Kayseri, Giresun, Çanakkale ve Samsun'da gösteriler yapılmış ve kavgalar yaşanmış. Gaziantep'te ise radyo ve gazeteler önce CHP'nin zaferini ilan etmiş fakat daha sonra "köyden gelen oylar" ile seçim sonucu DP'nin zaferi olarak değiştirilmişti. CHP'nin itirazı üzerine oy pusulaları Gaziantep Adliyesi binasına getirilmiş ancak Gaziantep Adliyesi oy pusulalarıyla birlikte yanmıştı.

UŞAK, TOPKAPI, KAYSERİ OLAYLARI

Artan baskılar üzerine 1959'un Nisan ayında CHP Genel Başkanı İsmet İnönü, Batı Anadolu illerini kapsayan bir geziye çıktı. CHP'liler geziye "Büyük Taarruz" adını verdiği gezi sırasında 29 Nisan'da Uşak'ta taşlı saldırıya uğrayıp, başından yaralandı. İçişleri Bakanının emriyle İnönü'nün gezisi Uşak Valisi İlhan Engin tarafından engellendi.

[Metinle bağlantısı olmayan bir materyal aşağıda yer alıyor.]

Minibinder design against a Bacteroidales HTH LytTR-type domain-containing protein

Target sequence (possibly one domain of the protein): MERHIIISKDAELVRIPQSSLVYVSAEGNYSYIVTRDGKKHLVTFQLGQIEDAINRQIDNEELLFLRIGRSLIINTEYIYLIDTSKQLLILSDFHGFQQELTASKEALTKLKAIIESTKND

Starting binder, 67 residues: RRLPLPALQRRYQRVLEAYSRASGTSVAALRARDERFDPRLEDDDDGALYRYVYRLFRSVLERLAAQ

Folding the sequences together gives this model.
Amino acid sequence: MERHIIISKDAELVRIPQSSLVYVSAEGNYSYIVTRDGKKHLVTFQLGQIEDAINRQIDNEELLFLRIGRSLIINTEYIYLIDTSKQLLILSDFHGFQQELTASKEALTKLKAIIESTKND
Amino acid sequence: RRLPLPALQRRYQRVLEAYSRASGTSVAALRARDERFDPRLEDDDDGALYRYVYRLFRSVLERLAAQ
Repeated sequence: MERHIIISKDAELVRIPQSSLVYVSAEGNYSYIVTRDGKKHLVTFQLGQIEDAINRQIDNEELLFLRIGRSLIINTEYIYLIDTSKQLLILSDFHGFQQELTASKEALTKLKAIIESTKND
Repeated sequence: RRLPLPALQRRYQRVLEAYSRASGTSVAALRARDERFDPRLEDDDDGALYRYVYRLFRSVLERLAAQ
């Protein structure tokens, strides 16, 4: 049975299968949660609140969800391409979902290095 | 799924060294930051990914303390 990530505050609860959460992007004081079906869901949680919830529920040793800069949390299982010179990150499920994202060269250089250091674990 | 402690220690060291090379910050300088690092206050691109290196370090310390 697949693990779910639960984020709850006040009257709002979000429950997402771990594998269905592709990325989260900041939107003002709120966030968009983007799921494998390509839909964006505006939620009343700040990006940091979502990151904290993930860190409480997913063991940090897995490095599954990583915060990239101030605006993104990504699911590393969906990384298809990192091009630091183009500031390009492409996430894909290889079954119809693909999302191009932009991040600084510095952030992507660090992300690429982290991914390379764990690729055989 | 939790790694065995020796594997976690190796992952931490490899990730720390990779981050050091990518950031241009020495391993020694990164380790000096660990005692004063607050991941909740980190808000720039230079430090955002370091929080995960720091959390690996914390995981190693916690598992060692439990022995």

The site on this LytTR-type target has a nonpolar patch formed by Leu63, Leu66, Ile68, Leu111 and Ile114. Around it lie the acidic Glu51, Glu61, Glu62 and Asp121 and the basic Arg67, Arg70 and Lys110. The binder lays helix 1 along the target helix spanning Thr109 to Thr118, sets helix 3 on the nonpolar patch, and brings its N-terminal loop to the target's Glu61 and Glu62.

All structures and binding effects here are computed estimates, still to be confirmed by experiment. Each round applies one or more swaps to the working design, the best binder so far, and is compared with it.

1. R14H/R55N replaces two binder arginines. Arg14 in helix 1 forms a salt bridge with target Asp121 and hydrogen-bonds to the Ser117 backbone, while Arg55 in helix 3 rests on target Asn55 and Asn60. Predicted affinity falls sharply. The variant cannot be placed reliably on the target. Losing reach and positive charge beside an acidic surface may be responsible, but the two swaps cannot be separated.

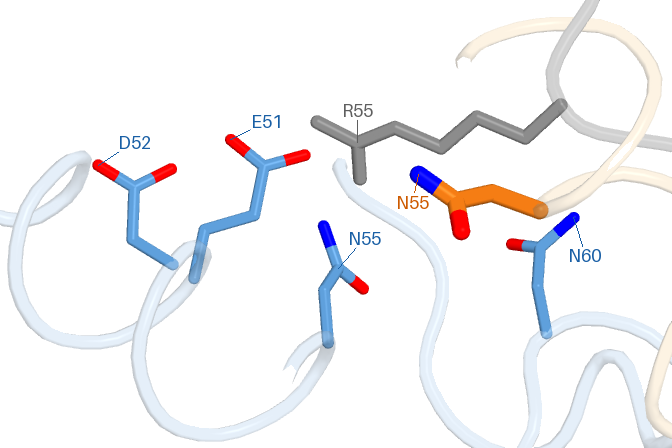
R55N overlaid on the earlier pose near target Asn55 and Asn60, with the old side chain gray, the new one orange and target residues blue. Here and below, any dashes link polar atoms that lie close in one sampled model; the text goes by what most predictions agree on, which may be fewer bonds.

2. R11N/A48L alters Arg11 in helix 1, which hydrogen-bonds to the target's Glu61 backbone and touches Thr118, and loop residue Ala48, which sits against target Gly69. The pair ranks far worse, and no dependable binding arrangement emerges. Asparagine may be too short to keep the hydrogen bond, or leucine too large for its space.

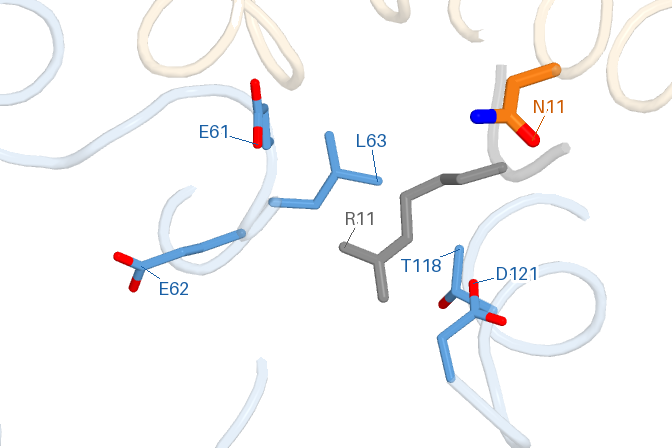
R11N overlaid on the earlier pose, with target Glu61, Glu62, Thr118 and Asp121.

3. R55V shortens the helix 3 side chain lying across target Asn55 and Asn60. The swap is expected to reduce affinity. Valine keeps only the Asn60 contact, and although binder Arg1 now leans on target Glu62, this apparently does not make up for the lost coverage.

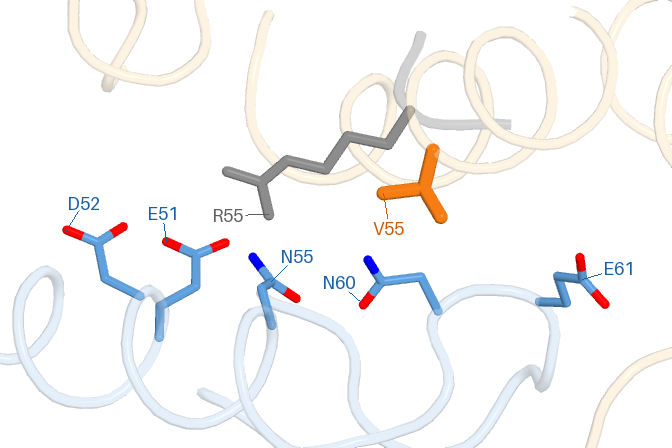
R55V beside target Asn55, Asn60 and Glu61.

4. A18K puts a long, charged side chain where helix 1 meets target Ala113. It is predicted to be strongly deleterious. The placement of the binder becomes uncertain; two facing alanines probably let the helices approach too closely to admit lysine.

İnönü, Manisa ve İzmir'den sonra 4 Mayıs'ta İstanbul'a gelmiş ve Yeşilköy Havalimanı'ndan şehir merkezine giderken Topkapı'da önce trafik müdürü tarafından durdurulmuş ve sonra halkın saldırısına uğramıştı. Bu saldırıya polisler ve askerler müdahale etmemiş, kalabalığın başındaki eylemciye silahını çekip “Çekilmezsen öldürürüm” diyen Binbaşı Kenan Bayraktar İnönü’yü kurtarmıştı.
Birçok ilde CHP-DP arasında olaylar patlak verdi. 1960 başlarında basında sansür artmıştı, gazeteler sansür nedeni ile beyaz sayfalarla çıkıyordu.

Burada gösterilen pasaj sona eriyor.